§ About this exercise
Keyword search on "every": report each line of the records that contains it.

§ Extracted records
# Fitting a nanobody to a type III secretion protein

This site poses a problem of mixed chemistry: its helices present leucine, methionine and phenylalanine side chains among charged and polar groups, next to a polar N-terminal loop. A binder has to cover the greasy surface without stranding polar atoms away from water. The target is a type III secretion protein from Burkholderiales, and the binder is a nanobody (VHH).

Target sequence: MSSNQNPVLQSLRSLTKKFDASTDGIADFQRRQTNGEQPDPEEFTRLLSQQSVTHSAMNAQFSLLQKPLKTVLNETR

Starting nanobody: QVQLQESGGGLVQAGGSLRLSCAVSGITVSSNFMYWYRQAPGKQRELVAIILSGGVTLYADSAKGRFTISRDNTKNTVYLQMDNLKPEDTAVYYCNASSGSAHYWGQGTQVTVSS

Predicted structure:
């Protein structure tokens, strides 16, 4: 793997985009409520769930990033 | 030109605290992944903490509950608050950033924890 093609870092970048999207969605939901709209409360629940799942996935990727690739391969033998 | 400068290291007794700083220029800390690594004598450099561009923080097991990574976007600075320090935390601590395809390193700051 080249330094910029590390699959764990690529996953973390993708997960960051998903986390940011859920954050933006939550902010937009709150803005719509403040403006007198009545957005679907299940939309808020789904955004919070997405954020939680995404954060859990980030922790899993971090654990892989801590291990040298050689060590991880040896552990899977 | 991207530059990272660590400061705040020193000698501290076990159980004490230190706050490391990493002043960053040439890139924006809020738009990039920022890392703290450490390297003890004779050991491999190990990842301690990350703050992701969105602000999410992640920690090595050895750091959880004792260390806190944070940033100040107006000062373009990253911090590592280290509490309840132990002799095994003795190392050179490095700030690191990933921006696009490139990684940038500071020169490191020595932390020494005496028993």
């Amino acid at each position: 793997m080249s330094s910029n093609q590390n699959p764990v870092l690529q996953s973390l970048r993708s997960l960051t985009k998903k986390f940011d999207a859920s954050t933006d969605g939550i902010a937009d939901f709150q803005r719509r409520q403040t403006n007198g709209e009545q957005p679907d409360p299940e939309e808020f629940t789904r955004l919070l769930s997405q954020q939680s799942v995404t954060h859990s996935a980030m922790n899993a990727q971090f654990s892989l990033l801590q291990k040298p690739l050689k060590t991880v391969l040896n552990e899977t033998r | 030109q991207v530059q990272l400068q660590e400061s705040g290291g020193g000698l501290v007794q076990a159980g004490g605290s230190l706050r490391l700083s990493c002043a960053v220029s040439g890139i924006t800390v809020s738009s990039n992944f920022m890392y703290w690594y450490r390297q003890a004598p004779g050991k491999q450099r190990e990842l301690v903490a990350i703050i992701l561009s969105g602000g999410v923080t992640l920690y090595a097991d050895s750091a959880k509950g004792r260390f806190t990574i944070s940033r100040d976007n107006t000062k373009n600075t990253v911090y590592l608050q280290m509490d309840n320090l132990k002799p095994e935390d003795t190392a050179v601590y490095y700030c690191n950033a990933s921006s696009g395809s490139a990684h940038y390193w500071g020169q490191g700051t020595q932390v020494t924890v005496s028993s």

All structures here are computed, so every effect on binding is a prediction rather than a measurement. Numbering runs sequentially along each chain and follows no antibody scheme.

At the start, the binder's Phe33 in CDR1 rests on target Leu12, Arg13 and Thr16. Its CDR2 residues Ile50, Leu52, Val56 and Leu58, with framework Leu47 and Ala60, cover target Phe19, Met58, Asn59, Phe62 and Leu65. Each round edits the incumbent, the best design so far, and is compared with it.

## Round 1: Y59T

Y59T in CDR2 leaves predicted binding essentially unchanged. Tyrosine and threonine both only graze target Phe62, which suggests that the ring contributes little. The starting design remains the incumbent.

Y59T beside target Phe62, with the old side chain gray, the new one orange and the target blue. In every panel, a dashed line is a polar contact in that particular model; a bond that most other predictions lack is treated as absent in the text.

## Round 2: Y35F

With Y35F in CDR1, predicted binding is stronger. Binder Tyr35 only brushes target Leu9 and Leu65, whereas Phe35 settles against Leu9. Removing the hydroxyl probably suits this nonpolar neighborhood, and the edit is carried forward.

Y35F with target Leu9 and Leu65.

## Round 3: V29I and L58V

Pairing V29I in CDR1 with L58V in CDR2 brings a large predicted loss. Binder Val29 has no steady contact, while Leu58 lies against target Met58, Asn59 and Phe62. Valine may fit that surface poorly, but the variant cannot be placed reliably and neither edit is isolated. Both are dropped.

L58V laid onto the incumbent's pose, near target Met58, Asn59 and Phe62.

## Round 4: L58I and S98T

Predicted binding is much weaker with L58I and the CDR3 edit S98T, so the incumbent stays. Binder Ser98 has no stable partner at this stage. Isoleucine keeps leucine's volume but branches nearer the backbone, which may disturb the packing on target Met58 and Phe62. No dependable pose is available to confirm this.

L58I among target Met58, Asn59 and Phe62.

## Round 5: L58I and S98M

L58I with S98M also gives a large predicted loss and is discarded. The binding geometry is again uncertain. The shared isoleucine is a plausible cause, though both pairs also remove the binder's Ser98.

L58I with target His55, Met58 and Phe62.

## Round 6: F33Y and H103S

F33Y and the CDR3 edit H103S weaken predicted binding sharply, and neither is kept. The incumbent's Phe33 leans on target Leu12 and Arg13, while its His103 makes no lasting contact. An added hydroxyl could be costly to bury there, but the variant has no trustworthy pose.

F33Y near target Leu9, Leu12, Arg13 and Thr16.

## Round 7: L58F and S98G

§ Written reply
All structures here are computed, so every effect on binding is a prediction rather than a measurement. Numbering runs sequentially along each chain and follows no antibody scheme.
Y59T beside target Phe62, with the old side chain gray, the new one orange and the target blue. In every panel, a dashed line is a polar contact in that particular model; a bond that most other predictions lack is treated as absent in the text.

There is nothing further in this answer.